**WHAT TO PRODUCE**
Give every entry again, word for word and in full.

INPUT FOR THIS TASK START

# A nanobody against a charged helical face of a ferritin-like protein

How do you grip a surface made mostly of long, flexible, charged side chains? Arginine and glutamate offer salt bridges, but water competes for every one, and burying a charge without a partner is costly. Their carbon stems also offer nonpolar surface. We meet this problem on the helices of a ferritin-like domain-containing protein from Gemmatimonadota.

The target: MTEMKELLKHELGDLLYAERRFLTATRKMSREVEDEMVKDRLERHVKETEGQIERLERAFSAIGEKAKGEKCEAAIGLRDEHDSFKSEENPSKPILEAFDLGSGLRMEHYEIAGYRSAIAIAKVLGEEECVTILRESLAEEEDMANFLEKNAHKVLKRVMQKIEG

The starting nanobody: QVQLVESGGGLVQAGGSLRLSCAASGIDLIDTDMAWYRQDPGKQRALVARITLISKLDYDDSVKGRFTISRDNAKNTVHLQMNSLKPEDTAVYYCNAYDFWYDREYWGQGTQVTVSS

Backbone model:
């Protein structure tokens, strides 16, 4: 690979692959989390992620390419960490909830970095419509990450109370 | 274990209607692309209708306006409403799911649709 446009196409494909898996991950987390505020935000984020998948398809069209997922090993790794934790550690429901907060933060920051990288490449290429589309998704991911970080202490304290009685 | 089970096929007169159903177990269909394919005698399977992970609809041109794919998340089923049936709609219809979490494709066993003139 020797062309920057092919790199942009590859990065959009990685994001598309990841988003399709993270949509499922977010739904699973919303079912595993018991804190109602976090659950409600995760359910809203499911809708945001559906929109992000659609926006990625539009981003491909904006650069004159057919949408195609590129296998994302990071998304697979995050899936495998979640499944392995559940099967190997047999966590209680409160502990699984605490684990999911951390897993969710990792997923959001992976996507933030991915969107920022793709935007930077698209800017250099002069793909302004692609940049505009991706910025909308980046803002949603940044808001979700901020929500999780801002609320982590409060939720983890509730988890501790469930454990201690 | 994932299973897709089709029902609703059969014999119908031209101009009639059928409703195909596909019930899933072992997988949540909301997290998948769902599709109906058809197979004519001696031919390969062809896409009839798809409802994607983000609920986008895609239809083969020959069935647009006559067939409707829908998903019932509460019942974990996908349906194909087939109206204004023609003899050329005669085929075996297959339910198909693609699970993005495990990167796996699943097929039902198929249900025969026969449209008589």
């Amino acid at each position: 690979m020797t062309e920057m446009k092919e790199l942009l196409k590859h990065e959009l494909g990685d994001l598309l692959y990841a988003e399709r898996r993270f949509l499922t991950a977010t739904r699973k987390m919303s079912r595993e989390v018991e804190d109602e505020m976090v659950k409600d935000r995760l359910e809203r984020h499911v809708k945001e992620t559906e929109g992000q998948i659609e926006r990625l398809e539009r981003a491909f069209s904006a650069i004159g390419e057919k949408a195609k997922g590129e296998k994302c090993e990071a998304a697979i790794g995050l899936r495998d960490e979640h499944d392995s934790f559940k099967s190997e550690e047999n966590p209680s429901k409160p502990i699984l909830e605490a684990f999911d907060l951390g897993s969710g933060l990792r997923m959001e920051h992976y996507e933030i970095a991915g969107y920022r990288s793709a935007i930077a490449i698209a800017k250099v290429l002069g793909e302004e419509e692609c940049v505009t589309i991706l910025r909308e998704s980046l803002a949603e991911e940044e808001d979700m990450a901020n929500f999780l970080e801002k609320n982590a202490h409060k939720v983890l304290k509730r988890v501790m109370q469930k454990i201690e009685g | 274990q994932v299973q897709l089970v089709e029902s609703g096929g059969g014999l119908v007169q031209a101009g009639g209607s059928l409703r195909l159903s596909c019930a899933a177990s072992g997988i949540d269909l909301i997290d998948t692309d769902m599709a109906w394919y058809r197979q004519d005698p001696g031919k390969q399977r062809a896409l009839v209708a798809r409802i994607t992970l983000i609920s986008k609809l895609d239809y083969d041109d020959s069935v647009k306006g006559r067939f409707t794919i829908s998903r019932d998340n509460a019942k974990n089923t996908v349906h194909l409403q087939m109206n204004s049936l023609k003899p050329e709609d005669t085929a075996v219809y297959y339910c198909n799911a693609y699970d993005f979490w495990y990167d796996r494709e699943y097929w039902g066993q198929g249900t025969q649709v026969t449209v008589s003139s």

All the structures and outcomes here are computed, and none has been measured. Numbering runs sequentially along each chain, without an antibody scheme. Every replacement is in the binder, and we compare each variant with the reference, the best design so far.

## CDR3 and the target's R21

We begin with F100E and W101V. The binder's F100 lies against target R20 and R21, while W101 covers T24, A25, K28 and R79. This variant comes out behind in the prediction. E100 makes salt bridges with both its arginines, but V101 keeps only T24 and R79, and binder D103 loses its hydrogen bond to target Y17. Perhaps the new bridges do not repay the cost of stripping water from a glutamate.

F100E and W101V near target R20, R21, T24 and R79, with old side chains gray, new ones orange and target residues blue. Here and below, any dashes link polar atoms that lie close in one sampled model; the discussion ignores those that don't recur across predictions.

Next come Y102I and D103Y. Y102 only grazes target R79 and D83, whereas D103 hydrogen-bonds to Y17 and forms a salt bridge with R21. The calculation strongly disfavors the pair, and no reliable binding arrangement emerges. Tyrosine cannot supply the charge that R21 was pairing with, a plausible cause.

INPUT FOR THIS TASK END

**RESPONSE TO THE TASK**
# A nanobody against a charged helical face of a ferritin-like protein

How do you grip a surface made mostly of long, flexible, charged side chains? Arginine and glutamate offer salt bridges, but water competes for every one, and burying a charge without a partner is costly. Their carbon stems also offer nonpolar surface. We meet this problem on the helices of a ferritin-like domain-containing protein from Gemmatimonadota.

The target: MTEMKELLKHELGDLLYAERRFLTATRKMSREVEDEMVKDRLERHVKETEGQIERLERAFSAIGEKAKGEKCEAAIGLRDEHDSFKSEENPSKPILEAFDLGSGLRMEHYEIAGYRSAIAIAKVLGEEECVTILRESLAEEEDMANFLEKNAHKVLKRVMQKIEG

The starting nanobody: QVQLVESGGGLVQAGGSLRLSCAASGIDLIDTDMAWYRQDPGKQRALVARITLISKLDYDDSVKGRFTISRDNAKNTVHLQMNSLKPEDTAVYYCNAYDFWYDREYWGQGTQVTVSS

Backbone model:
């Protein structure tokens, strides 16, 4: 690979692959989390992620390419960490909830970095419509990450109370 | 274990209607692309209708306006409403799911649709 446009196409494909898996991950987390505020935000984020998948398809069209997922090993790794934790550690429901907060933060920051990288490449290429589309998704991911970080202490304290009685 | 089970096929007169159903177990269909394919005698399977992970609809041109794919998340089923049936709609219809979490494709066993003139 020797062309920057092919790199942009590859990065959009990685994001598309990841988003399709993270949509499922977010739904699973919303079912595993018991804190109602976090659950409600995760359910809203499911809708945001559906929109992000659609926006990625539009981003491909904006650069004159057919949408195609590129296998994302990071998304697979995050899936495998979640499944392995559940099967190997047999966590209680409160502990699984605490684990999911951390897993969710990792997923959001992976996507933030991915969107920022793709935007930077698209800017250099002069793909302004692609940049505009991706910025909308980046803002949603940044808001979700901020929500999780801002609320982590409060939720983890509730988890501790469930454990201690 | 994932299973897709089709029902609703059969014999119908031209101009009639059928409703195909596909019930899933072992997988949540909301997290998948769902599709109906058809197979004519001696031919390969062809896409009839798809409802994607983000609920986008895609239809083969020959069935647009006559067939409707829908998903019932509460019942974990996908349906194909087939109206204004023609003899050329005669085929075996297959339910198909693609699970993005495990990167796996699943097929039902198929249900025969026969449209008589």
């Amino acid at each position: 690979m020797t062309e920057m446009k092919e790199l942009l196409k590859h990065e959009l494909g990685d994001l598309l692959y990841a988003e399709r898996r993270f949509l499922t991950a977010t739904r699973k987390m919303s079912r595993e989390v018991e804190d109602e505020m976090v659950k409600d935000r995760l359910e809203r984020h499911v809708k945001e992620t559906e929109g992000q998948i659609e926006r990625l398809e539009r981003a491909f069209s904006a650069i004159g390419e057919k949408a195609k997922g590129e296998k994302c090993e990071a998304a697979i790794g995050l899936r495998d960490e979640h499944d392995s934790f559940k099967s190997e550690e047999n966590p209680s429901k409160p502990i699984l909830e605490a684990f999911d907060l951390g897993s969710g933060l990792r997923m959001e920051h992976y996507e933030i970095a991915g969107y920022r990288s793709a935007i930077a490449i698209a800017k250099v290429l002069g793909e302004e419509e692609c940049v505009t589309i991706l910025r909308e998704s980046l803002a949603e991911e940044e808001d979700m990450a901020n929500f999780l970080e801002k609320n982590a202490h409060k939720v983890l304290k509730r988890v501790m109370q469930k454990i201690e009685g | 274990q994932v299973q897709l089970v089709e029902s609703g096929g059969g014999l119908v007169q031209a101009g009639g209607s059928l409703r195909l159903s596909c019930a899933a177990s072992g997988i949540d269909l909301i997290d998948t692309d769902m599709a109906w394919y058809r197979q004519d005698p001696g031919k390969q399977r062809a896409l009839v209708a798809r409802i994607t992970l983000i609920s986008k609809l895609d239809y083969d041109d020959s069935v647009k306006g006559r067939f409707t794919i829908s998903r019932d998340n509460a019942k974990n089923t996908v349906h194909l409403q087939m109206n204004s049936l023609k003899p050329e709609d005669t085929a075996v219809y297959y339910c198909n799911a693609y699970d993005f979490w495990y990167d796996r494709e699943y097929w039902g066993q198929g249900t025969q649709v026969t449209v008589s003139s």

All the structures and outcomes here are computed, and none has been measured. Numbering runs sequentially along each chain, without an antibody scheme. Every replacement is in the binder, and we compare each variant with the reference, the best design so far.

## CDR3 and the target's R21

We begin with F100E and W101V. The binder's F100 lies against target R20 and R21, while W101 covers T24, A25, K28 and R79. This variant comes out behind in the prediction. E100 makes salt bridges with both its arginines, but V101 keeps only T24 and R79, and binder D103 loses its hydrogen bond to target Y17. Perhaps the new bridges do not repay the cost of stripping water from a glutamate.

F100E and W101V near target R20, R21, T24 and R79, with old side chains gray, new ones orange and target residues blue. Here and below, any dashes link polar atoms that lie close in one sampled model; the discussion ignores those that don't recur across predictions.

Next come Y102I and D103Y. Y102 only grazes target R79 and D83, whereas D103 hydrogen-bonds to Y17 and forms a salt bridge with R21. The calculation strongly disfavors the pair, and no reliable binding arrangement emerges. Tyrosine cannot supply the charge that R21 was pairing with, a plausible cause.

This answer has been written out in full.